**What this task involves**
Below are some entries. Transcribe the lines from the one holding "V13->Y, with no" to the one holding "Interviewer: Does Y4->E/V61->N", inclusive, but not the pictures among them.

Segment Start: Data shown

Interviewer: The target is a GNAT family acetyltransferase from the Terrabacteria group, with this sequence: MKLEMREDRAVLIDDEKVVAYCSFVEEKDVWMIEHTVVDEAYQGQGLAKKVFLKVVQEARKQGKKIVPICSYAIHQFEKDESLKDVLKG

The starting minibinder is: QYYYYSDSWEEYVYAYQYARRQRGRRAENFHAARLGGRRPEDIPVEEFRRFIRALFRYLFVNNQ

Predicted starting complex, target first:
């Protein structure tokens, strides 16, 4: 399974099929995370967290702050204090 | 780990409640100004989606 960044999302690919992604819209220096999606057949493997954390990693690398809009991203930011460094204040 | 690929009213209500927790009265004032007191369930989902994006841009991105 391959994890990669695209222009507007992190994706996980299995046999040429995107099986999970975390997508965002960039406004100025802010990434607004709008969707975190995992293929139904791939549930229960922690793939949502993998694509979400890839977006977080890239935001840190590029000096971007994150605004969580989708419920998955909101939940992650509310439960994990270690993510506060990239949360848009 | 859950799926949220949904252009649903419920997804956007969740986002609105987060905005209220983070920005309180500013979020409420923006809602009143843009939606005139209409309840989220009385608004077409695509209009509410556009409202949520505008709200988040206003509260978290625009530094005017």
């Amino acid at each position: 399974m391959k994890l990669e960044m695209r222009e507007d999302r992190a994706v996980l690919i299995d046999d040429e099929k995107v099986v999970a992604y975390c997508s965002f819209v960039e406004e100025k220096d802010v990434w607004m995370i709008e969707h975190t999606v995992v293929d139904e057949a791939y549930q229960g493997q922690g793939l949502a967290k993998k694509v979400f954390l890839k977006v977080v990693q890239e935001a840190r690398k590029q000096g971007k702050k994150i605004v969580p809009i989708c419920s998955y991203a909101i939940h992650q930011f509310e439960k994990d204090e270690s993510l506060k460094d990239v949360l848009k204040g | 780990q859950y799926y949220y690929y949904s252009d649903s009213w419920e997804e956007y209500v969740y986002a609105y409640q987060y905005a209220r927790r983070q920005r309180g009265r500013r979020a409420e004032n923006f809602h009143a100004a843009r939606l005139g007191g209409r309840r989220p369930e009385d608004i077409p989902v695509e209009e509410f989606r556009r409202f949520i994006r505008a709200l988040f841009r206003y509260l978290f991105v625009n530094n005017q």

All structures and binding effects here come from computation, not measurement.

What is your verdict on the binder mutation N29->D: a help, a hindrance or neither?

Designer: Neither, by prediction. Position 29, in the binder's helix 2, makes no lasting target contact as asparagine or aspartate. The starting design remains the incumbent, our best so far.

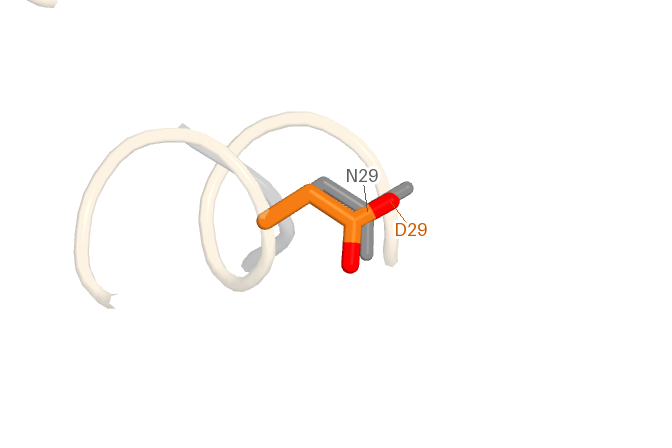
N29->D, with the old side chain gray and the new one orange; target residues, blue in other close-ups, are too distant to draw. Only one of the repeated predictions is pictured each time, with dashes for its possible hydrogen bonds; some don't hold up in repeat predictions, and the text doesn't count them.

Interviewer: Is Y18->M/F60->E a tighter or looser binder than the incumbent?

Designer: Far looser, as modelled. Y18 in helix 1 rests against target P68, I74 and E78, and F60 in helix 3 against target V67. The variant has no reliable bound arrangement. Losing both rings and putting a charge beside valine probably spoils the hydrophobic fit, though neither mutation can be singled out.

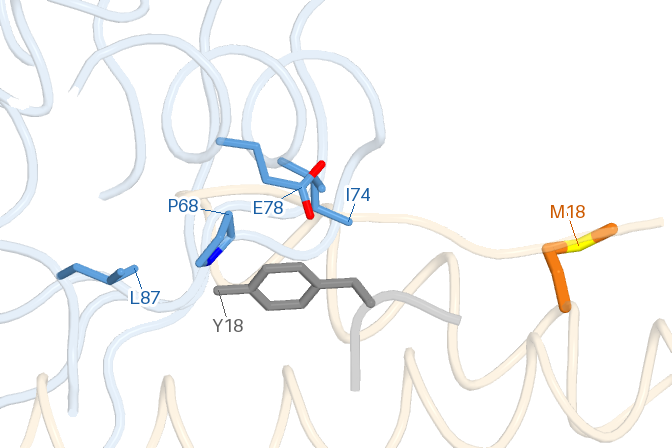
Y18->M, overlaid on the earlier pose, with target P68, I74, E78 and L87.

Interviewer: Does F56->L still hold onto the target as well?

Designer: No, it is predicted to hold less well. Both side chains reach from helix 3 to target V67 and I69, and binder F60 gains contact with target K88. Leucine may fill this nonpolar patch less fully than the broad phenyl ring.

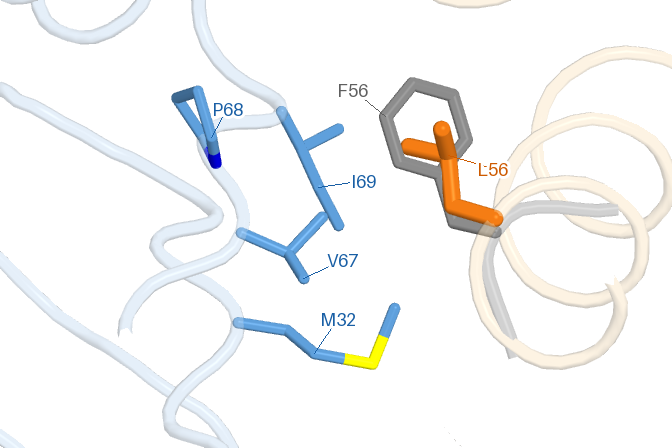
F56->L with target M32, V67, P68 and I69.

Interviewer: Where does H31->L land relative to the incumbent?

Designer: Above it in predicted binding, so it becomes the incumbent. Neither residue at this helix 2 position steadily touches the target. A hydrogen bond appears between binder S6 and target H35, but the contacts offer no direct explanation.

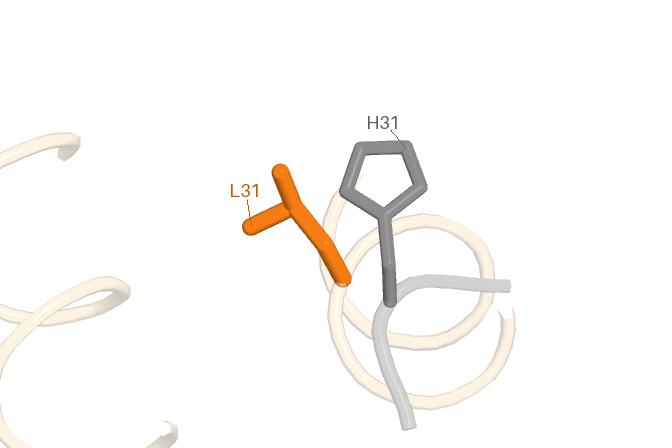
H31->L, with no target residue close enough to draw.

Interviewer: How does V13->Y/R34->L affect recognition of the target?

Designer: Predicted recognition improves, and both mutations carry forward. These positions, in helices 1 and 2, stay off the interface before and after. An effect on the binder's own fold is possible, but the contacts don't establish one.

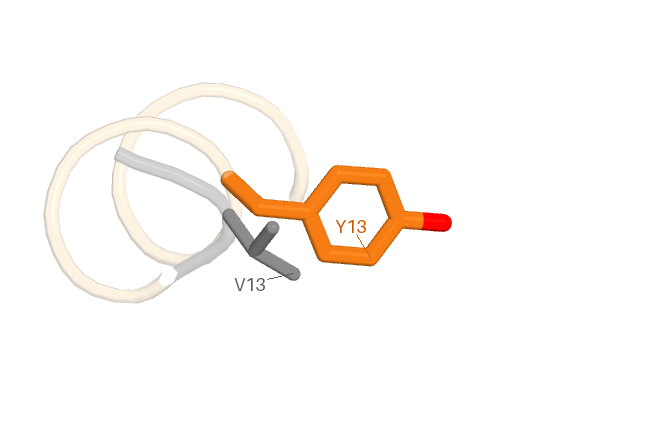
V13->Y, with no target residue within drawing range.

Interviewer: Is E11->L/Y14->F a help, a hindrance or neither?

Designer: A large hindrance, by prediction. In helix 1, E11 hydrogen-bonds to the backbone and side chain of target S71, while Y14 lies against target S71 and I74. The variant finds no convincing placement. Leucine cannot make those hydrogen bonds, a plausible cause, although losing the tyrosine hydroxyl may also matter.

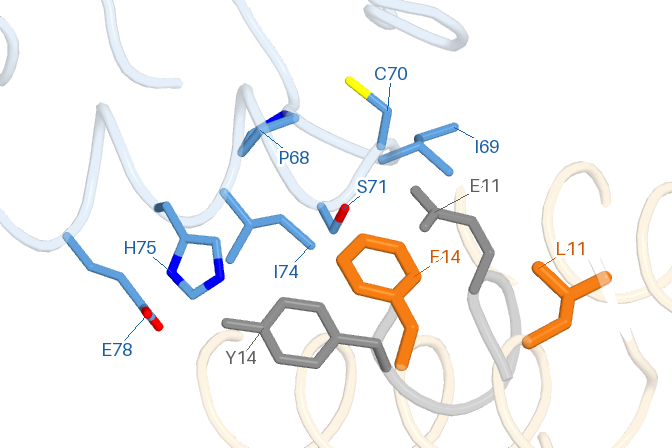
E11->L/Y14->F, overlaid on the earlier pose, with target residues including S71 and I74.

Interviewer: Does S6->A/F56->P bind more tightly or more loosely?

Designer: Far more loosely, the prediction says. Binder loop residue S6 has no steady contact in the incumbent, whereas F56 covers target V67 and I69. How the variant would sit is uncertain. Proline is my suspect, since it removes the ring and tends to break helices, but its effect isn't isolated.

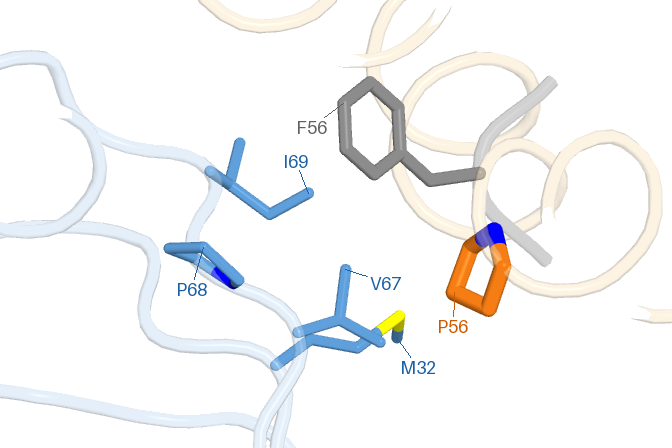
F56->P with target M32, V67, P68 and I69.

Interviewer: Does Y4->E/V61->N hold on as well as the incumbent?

Segment End: Data shown
Segment Start: Data shown

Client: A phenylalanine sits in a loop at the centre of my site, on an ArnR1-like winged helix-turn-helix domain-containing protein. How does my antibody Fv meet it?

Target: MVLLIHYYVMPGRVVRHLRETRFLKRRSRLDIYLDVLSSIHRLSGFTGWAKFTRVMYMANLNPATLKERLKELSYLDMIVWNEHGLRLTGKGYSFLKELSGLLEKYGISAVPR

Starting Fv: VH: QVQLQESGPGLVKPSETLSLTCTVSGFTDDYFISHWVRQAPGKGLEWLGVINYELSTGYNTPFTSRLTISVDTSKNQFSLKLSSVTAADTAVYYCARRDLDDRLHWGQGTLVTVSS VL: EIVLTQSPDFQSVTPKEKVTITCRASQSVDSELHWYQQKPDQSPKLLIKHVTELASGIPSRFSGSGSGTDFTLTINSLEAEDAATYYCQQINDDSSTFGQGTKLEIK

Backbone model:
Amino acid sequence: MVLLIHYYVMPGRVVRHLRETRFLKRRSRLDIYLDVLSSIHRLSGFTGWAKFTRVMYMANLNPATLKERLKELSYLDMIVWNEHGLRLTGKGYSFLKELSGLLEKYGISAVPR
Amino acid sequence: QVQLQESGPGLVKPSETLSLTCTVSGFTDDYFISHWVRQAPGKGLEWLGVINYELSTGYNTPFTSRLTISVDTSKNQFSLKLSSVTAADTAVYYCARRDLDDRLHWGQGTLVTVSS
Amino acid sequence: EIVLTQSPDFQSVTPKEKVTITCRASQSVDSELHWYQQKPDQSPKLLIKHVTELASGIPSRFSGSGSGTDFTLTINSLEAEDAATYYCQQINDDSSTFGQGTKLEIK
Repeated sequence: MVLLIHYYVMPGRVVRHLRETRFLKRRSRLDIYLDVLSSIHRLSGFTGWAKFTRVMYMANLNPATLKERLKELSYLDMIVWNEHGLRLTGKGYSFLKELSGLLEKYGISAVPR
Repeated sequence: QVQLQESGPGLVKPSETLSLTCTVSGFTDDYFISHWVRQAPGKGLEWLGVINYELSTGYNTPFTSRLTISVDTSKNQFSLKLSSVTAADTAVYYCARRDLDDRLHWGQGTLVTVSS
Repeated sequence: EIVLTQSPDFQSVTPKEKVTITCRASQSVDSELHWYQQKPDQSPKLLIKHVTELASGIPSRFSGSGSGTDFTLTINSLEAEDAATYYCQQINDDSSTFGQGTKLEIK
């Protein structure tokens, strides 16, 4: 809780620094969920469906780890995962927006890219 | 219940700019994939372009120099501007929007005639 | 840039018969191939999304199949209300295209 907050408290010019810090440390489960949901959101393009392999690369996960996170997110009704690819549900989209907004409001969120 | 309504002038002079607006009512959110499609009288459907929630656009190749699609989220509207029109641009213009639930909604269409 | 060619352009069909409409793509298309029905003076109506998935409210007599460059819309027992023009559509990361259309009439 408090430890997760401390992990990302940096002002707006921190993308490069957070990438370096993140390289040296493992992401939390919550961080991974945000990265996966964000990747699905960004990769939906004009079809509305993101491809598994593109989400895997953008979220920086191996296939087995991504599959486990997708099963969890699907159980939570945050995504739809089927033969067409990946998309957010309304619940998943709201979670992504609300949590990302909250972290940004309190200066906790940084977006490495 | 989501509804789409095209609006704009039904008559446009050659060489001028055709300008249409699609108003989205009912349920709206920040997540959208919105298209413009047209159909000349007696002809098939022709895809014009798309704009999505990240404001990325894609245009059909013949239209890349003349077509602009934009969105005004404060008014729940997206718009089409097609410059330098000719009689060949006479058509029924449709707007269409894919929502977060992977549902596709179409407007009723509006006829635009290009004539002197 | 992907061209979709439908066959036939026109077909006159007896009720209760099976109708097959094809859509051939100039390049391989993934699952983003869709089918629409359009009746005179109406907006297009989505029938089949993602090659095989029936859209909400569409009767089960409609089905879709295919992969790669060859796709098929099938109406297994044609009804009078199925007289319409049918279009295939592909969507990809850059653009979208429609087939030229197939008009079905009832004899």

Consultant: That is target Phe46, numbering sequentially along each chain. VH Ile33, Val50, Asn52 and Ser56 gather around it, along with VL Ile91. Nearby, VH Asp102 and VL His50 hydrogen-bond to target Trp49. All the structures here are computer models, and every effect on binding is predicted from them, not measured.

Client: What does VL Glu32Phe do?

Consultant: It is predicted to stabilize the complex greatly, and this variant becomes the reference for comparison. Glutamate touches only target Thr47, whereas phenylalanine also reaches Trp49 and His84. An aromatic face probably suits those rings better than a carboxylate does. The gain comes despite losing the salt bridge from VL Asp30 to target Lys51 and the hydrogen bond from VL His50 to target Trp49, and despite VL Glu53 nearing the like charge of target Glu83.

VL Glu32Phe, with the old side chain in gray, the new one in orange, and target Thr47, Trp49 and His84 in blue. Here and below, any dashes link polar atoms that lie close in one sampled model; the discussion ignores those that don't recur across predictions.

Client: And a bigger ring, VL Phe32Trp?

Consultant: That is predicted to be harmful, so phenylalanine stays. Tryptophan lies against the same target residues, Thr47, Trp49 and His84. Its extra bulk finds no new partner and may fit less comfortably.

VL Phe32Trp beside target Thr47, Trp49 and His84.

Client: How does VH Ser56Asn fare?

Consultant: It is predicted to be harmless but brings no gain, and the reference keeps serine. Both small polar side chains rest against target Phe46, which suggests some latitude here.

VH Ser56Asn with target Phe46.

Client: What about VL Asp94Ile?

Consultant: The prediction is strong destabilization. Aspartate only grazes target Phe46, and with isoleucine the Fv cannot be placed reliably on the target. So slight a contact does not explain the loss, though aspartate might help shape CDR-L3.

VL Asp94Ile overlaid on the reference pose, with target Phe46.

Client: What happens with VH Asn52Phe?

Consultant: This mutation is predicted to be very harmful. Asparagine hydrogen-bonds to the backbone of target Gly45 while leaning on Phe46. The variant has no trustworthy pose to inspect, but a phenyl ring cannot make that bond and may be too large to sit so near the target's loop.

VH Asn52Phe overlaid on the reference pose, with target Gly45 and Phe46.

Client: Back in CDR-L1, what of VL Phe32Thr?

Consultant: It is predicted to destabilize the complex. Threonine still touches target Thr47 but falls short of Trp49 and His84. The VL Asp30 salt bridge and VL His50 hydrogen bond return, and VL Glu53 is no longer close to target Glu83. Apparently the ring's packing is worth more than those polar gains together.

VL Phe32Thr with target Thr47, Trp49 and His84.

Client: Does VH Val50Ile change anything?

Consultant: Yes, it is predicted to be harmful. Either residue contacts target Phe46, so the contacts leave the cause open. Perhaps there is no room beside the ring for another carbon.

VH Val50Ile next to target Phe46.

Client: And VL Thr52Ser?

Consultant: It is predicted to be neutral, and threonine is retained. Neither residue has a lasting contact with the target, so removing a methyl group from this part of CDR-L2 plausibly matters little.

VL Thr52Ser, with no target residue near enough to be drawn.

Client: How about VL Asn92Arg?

Segment End: Data shown

**Solved problem**
V13->Y, with no target residue within drawing range.

Interviewer: Is E11->L/Y14->F a help, a hindrance or neither?

Designer: A large hindrance, by prediction. In helix 1, E11 hydrogen-bonds to the backbone and side chain of target S71, while Y14 lies against target S71 and I74. The variant finds no convincing placement. Leucine cannot make those hydrogen bonds, a plausible cause, although losing the tyrosine hydroxyl may also matter.

E11->L/Y14->F, overlaid on the earlier pose, with target residues including S71 and I74.

Interviewer: Does S6->A/F56->P bind more tightly or more loosely?

Designer: Far more loosely, the prediction says. Binder loop residue S6 has no steady contact in the incumbent, whereas F56 covers target V67 and I69. How the variant would sit is uncertain. Proline is my suspect, since it removes the ring and tends to break helices, but its effect isn't isolated.

F56->P with target M32, V67, P68 and I69.

Interviewer: Does Y4->E/V61->N hold on as well as the incumbent?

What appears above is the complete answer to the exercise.